Dataset >>

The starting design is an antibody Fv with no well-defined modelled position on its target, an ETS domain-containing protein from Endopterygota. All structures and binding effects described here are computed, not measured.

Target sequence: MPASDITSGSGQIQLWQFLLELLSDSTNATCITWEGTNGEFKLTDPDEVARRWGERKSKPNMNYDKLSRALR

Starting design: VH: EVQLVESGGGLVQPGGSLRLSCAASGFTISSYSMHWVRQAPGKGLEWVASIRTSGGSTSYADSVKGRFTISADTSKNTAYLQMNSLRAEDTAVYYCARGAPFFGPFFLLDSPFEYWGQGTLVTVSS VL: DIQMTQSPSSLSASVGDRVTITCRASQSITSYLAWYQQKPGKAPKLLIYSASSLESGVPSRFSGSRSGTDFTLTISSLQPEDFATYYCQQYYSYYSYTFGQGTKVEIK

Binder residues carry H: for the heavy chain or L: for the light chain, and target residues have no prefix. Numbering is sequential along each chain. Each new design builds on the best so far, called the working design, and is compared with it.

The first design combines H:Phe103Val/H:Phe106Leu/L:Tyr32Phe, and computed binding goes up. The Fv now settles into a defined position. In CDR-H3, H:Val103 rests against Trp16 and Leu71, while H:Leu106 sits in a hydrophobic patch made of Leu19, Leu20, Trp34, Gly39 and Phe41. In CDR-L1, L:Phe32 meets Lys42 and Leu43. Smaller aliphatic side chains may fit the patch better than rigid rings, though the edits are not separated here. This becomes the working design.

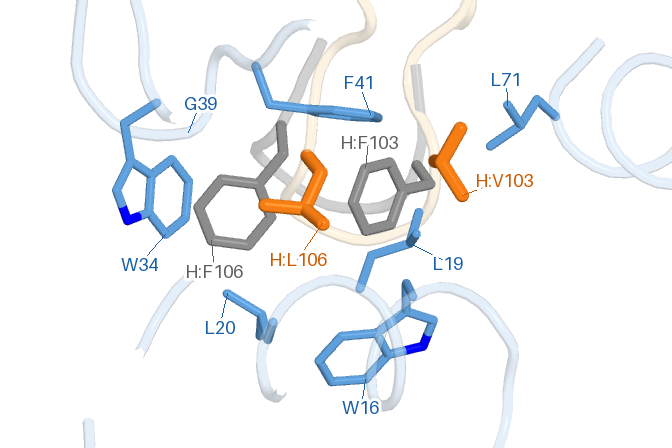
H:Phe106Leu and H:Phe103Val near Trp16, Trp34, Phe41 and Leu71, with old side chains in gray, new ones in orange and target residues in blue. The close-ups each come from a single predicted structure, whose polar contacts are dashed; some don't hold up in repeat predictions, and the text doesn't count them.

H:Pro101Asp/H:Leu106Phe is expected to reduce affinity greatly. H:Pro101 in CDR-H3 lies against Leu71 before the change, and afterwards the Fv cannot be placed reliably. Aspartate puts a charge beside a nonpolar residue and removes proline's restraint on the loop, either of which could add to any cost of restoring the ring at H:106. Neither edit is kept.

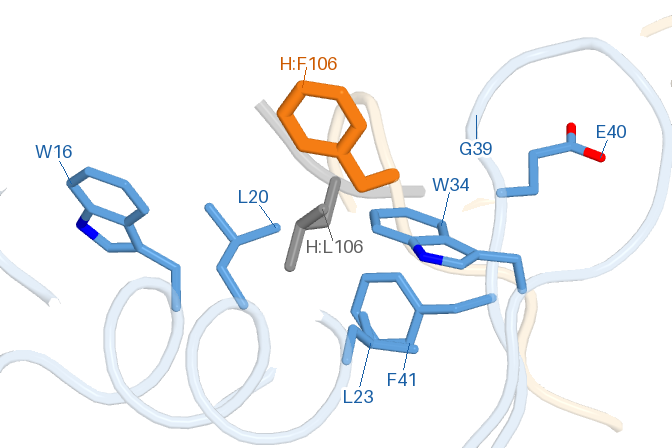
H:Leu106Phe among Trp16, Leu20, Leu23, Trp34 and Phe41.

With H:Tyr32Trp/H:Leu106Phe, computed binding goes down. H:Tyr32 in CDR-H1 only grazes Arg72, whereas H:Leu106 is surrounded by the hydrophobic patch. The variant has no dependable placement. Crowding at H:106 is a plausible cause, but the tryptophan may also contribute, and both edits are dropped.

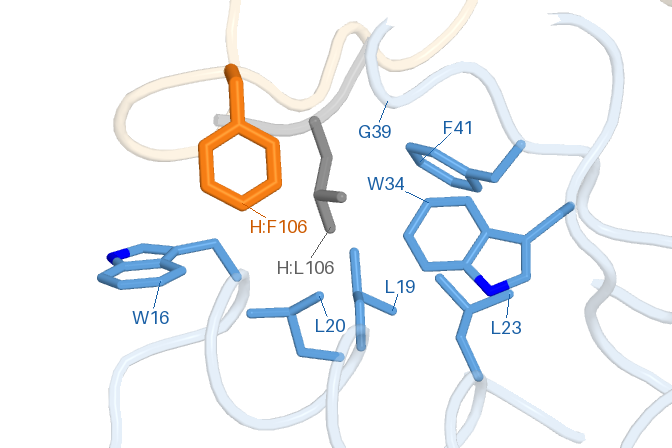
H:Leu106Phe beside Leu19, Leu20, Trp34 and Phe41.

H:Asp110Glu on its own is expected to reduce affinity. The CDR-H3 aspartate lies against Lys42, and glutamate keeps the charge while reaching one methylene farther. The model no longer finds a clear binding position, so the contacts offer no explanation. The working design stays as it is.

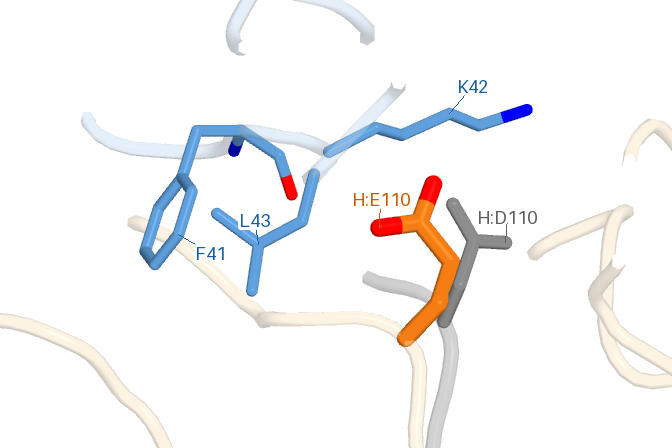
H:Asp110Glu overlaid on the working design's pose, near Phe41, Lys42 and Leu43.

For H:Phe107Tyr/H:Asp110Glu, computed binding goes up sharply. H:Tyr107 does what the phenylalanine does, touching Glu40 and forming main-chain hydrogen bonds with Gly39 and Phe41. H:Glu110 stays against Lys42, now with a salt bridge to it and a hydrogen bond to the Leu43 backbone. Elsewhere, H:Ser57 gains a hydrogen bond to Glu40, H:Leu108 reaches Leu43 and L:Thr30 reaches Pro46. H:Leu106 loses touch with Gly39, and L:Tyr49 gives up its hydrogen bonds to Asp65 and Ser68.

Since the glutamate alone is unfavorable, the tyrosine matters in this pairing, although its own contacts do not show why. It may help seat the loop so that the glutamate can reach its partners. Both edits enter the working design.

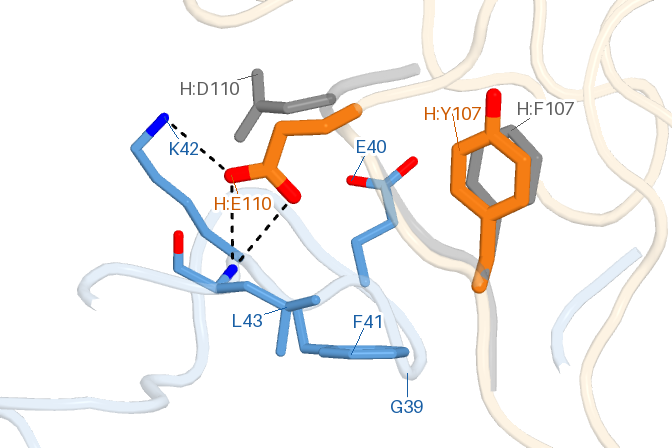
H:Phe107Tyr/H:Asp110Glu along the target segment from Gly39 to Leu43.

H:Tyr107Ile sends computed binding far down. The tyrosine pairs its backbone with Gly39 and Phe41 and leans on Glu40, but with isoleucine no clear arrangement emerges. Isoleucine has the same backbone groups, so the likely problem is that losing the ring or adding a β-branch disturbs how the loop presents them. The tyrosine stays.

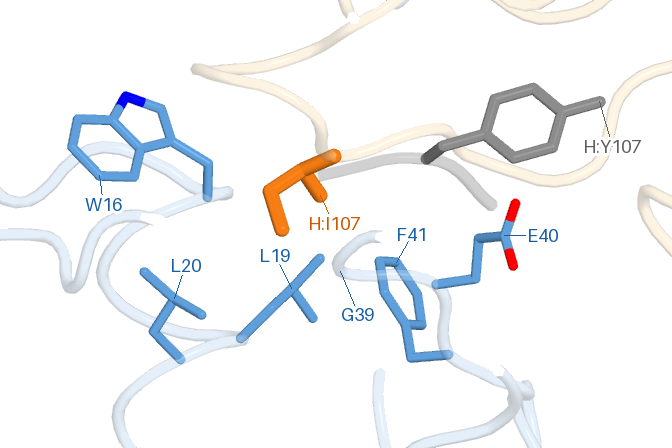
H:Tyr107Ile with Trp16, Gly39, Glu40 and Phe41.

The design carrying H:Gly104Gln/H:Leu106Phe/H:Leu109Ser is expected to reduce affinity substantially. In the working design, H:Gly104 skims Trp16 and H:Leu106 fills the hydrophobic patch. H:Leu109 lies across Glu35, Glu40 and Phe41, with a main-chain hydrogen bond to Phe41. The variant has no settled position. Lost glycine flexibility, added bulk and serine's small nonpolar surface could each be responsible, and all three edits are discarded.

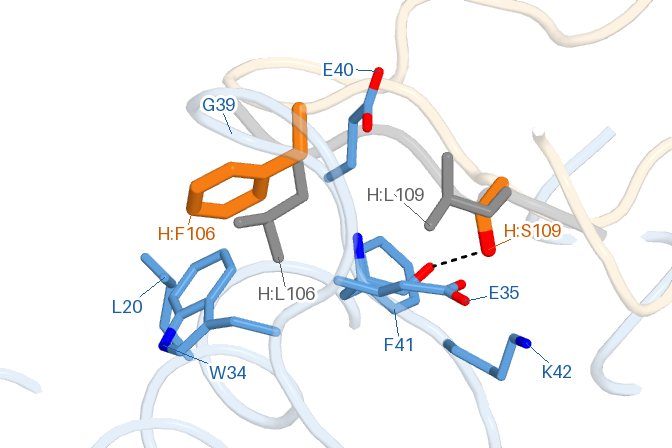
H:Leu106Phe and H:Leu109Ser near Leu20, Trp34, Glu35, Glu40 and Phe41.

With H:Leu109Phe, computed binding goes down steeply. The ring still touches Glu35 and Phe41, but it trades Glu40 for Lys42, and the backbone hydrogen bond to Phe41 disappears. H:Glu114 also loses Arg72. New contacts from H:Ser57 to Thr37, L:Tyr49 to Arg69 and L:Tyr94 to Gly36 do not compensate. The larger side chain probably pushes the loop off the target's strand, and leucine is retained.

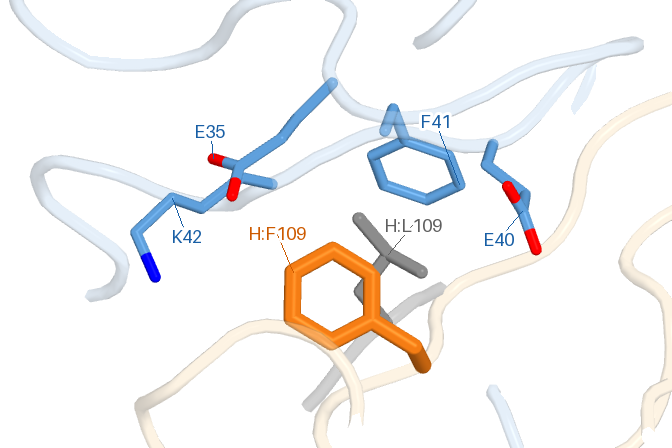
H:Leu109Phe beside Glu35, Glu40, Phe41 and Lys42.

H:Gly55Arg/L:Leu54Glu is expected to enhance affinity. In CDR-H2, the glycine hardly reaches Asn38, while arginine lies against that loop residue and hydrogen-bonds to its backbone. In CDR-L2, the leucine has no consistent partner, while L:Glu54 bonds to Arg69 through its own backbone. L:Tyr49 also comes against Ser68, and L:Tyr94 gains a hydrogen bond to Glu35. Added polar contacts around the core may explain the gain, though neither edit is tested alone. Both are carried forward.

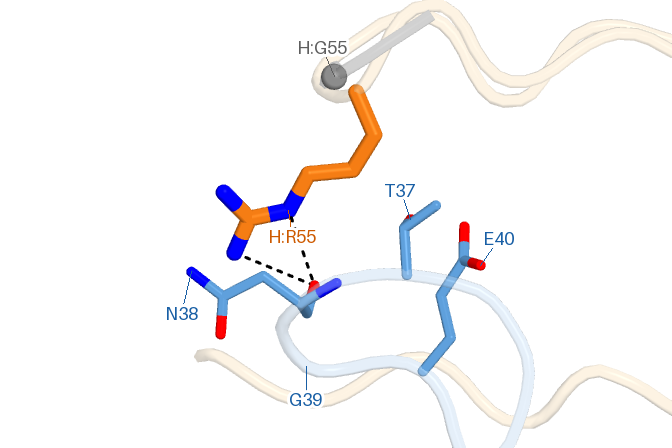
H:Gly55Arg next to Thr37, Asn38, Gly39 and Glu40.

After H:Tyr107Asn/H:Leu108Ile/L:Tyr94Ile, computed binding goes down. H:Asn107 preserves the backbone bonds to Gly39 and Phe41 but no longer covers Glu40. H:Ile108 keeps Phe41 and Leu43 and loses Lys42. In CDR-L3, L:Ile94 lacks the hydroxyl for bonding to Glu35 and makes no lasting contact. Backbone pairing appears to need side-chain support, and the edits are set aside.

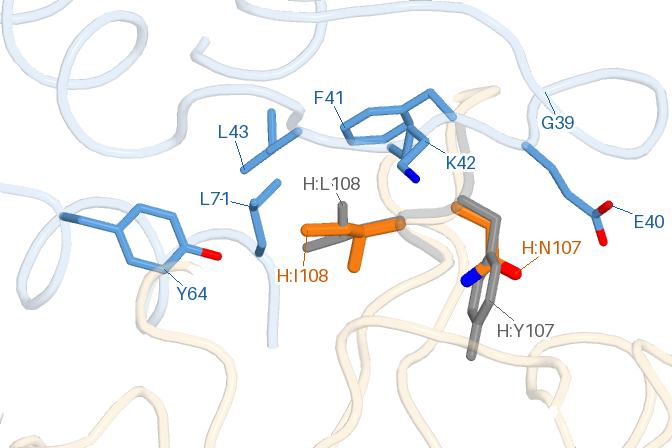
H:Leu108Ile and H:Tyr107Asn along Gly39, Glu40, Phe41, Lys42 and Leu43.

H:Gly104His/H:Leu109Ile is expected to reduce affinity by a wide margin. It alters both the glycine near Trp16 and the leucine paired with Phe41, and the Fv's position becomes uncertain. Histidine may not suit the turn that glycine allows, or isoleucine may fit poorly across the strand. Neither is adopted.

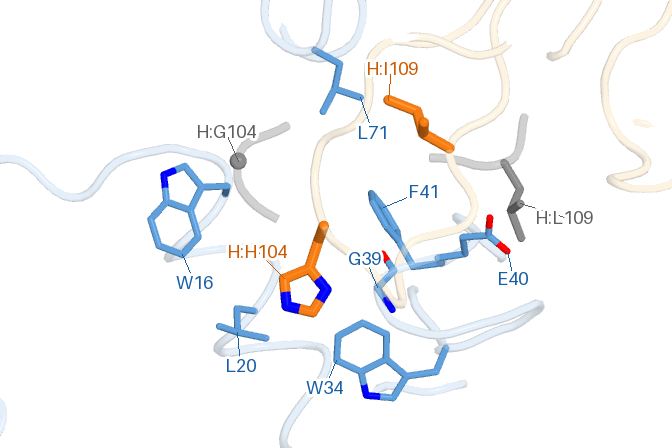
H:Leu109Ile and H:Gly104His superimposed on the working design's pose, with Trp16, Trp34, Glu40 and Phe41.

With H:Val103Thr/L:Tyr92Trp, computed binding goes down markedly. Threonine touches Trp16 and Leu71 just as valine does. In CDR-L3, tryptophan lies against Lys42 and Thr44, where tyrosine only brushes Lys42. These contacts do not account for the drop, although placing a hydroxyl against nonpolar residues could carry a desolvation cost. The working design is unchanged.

What needs to be done >> What this calls for is the material above set down exactly, pictures excluded.

Exercise output >>
The starting design is an antibody Fv with no well-defined modelled position on its target, an ETS domain-containing protein from Endopterygota. All structures and binding effects described here are computed, not measured.

Target sequence: MPASDITSGSGQIQLWQFLLELLSDSTNATCITWEGTNGEFKLTDPDEVARRWGERKSKPNMNYDKLSRALR

Starting design: VH: EVQLVESGGGLVQPGGSLRLSCAASGFTISSYSMHWVRQAPGKGLEWVASIRTSGGSTSYADSVKGRFTISADTSKNTAYLQMNSLRAEDTAVYYCARGAPFFGPFFLLDSPFEYWGQGTLVTVSS VL: DIQMTQSPSSLSASVGDRVTITCRASQSITSYLAWYQQKPGKAPKLLIYSASSLESGVPSRFSGSRSGTDFTLTISSLQPEDFATYYCQQYYSYYSYTFGQGTKVEIK

Binder residues carry H: for the heavy chain or L: for the light chain, and target residues have no prefix. Numbering is sequential along each chain. Each new design builds on the best so far, called the working design, and is compared with it.

The first design combines H:Phe103Val/H:Phe106Leu/L:Tyr32Phe, and computed binding goes up. The Fv now settles into a defined position. In CDR-H3, H:Val103 rests against Trp16 and Leu71, while H:Leu106 sits in a hydrophobic patch made of Leu19, Leu20, Trp34, Gly39 and Phe41. In CDR-L1, L:Phe32 meets Lys42 and Leu43. Smaller aliphatic side chains may fit the patch better than rigid rings, though the edits are not separated here. This becomes the working design.

H:Phe106Leu and H:Phe103Val near Trp16, Trp34, Phe41 and Leu71, with old side chains in gray, new ones in orange and target residues in blue. The close-ups each come from a single predicted structure, whose polar contacts are dashed; some don't hold up in repeat predictions, and the text doesn't count them.

H:Pro101Asp/H:Leu106Phe is expected to reduce affinity greatly. H:Pro101 in CDR-H3 lies against Leu71 before the change, and afterwards the Fv cannot be placed reliably. Aspartate puts a charge beside a nonpolar residue and removes proline's restraint on the loop, either of which could add to any cost of restoring the ring at H:106. Neither edit is kept.

H:Leu106Phe among Trp16, Leu20, Leu23, Trp34 and Phe41.

With H:Tyr32Trp/H:Leu106Phe, computed binding goes down. H:Tyr32 in CDR-H1 only grazes Arg72, whereas H:Leu106 is surrounded by the hydrophobic patch. The variant has no dependable placement. Crowding at H:106 is a plausible cause, but the tryptophan may also contribute, and both edits are dropped.

H:Leu106Phe beside Leu19, Leu20, Trp34 and Phe41.

H:Asp110Glu on its own is expected to reduce affinity. The CDR-H3 aspartate lies against Lys42, and glutamate keeps the charge while reaching one methylene farther. The model no longer finds a clear binding position, so the contacts offer no explanation. The working design stays as it is.

H:Asp110Glu overlaid on the working design's pose, near Phe41, Lys42 and Leu43.

For H:Phe107Tyr/H:Asp110Glu, computed binding goes up sharply. H:Tyr107 does what the phenylalanine does, touching Glu40 and forming main-chain hydrogen bonds with Gly39 and Phe41. H:Glu110 stays against Lys42, now with a salt bridge to it and a hydrogen bond to the Leu43 backbone. Elsewhere, H:Ser57 gains a hydrogen bond to Glu40, H:Leu108 reaches Leu43 and L:Thr30 reaches Pro46. H:Leu106 loses touch with Gly39, and L:Tyr49 gives up its hydrogen bonds to Asp65 and Ser68.

Since the glutamate alone is unfavorable, the tyrosine matters in this pairing, although its own contacts do not show why. It may help seat the loop so that the glutamate can reach its partners. Both edits enter the working design.

H:Phe107Tyr/H:Asp110Glu along the target segment from Gly39 to Leu43.

H:Tyr107Ile sends computed binding far down. The tyrosine pairs its backbone with Gly39 and Phe41 and leans on Glu40, but with isoleucine no clear arrangement emerges. Isoleucine has the same backbone groups, so the likely problem is that losing the ring or adding a β-branch disturbs how the loop presents them. The tyrosine stays.

H:Tyr107Ile with Trp16, Gly39, Glu40 and Phe41.

The design carrying H:Gly104Gln/H:Leu106Phe/H:Leu109Ser is expected to reduce affinity substantially. In the working design, H:Gly104 skims Trp16 and H:Leu106 fills the hydrophobic patch. H:Leu109 lies across Glu35, Glu40 and Phe41, with a main-chain hydrogen bond to Phe41. The variant has no settled position. Lost glycine flexibility, added bulk and serine's small nonpolar surface could each be responsible, and all three edits are discarded.

H:Leu106Phe and H:Leu109Ser near Leu20, Trp34, Glu35, Glu40 and Phe41.

With H:Leu109Phe, computed binding goes down steeply. The ring still touches Glu35 and Phe41, but it trades Glu40 for Lys42, and the backbone hydrogen bond to Phe41 disappears. H:Glu114 also loses Arg72. New contacts from H:Ser57 to Thr37, L:Tyr49 to Arg69 and L:Tyr94 to Gly36 do not compensate. The larger side chain probably pushes the loop off the target's strand, and leucine is retained.

H:Leu109Phe beside Glu35, Glu40, Phe41 and Lys42.

H:Gly55Arg/L:Leu54Glu is expected to enhance affinity. In CDR-H2, the glycine hardly reaches Asn38, while arginine lies against that loop residue and hydrogen-bonds to its backbone. In CDR-L2, the leucine has no consistent partner, while L:Glu54 bonds to Arg69 through its own backbone. L:Tyr49 also comes against Ser68, and L:Tyr94 gains a hydrogen bond to Glu35. Added polar contacts around the core may explain the gain, though neither edit is tested alone. Both are carried forward.

H:Gly55Arg next to Thr37, Asn38, Gly39 and Glu40.

After H:Tyr107Asn/H:Leu108Ile/L:Tyr94Ile, computed binding goes down. H:Asn107 preserves the backbone bonds to Gly39 and Phe41 but no longer covers Glu40. H:Ile108 keeps Phe41 and Leu43 and loses Lys42. In CDR-L3, L:Ile94 lacks the hydroxyl for bonding to Glu35 and makes no lasting contact. Backbone pairing appears to need side-chain support, and the edits are set aside.

H:Leu108Ile and H:Tyr107Asn along Gly39, Glu40, Phe41, Lys42 and Leu43.

H:Gly104His/H:Leu109Ile is expected to reduce affinity by a wide margin. It alters both the glycine near Trp16 and the leucine paired with Phe41, and the Fv's position becomes uncertain. Histidine may not suit the turn that glycine allows, or isoleucine may fit poorly across the strand. Neither is adopted.

H:Leu109Ile and H:Gly104His superimposed on the working design's pose, with Trp16, Trp34, Glu40 and Phe41.

With H:Val103Thr/L:Tyr92Trp, computed binding goes down markedly. Threonine touches Trp16 and Leu71 just as valine does. In CDR-L3, tryptophan lies against Lys42 and Thr44, where tyrosine only brushes Lys42. These contacts do not account for the drop, although placing a hydroxyl against nonpolar residues could carry a desolvation cost. The working design is unchanged.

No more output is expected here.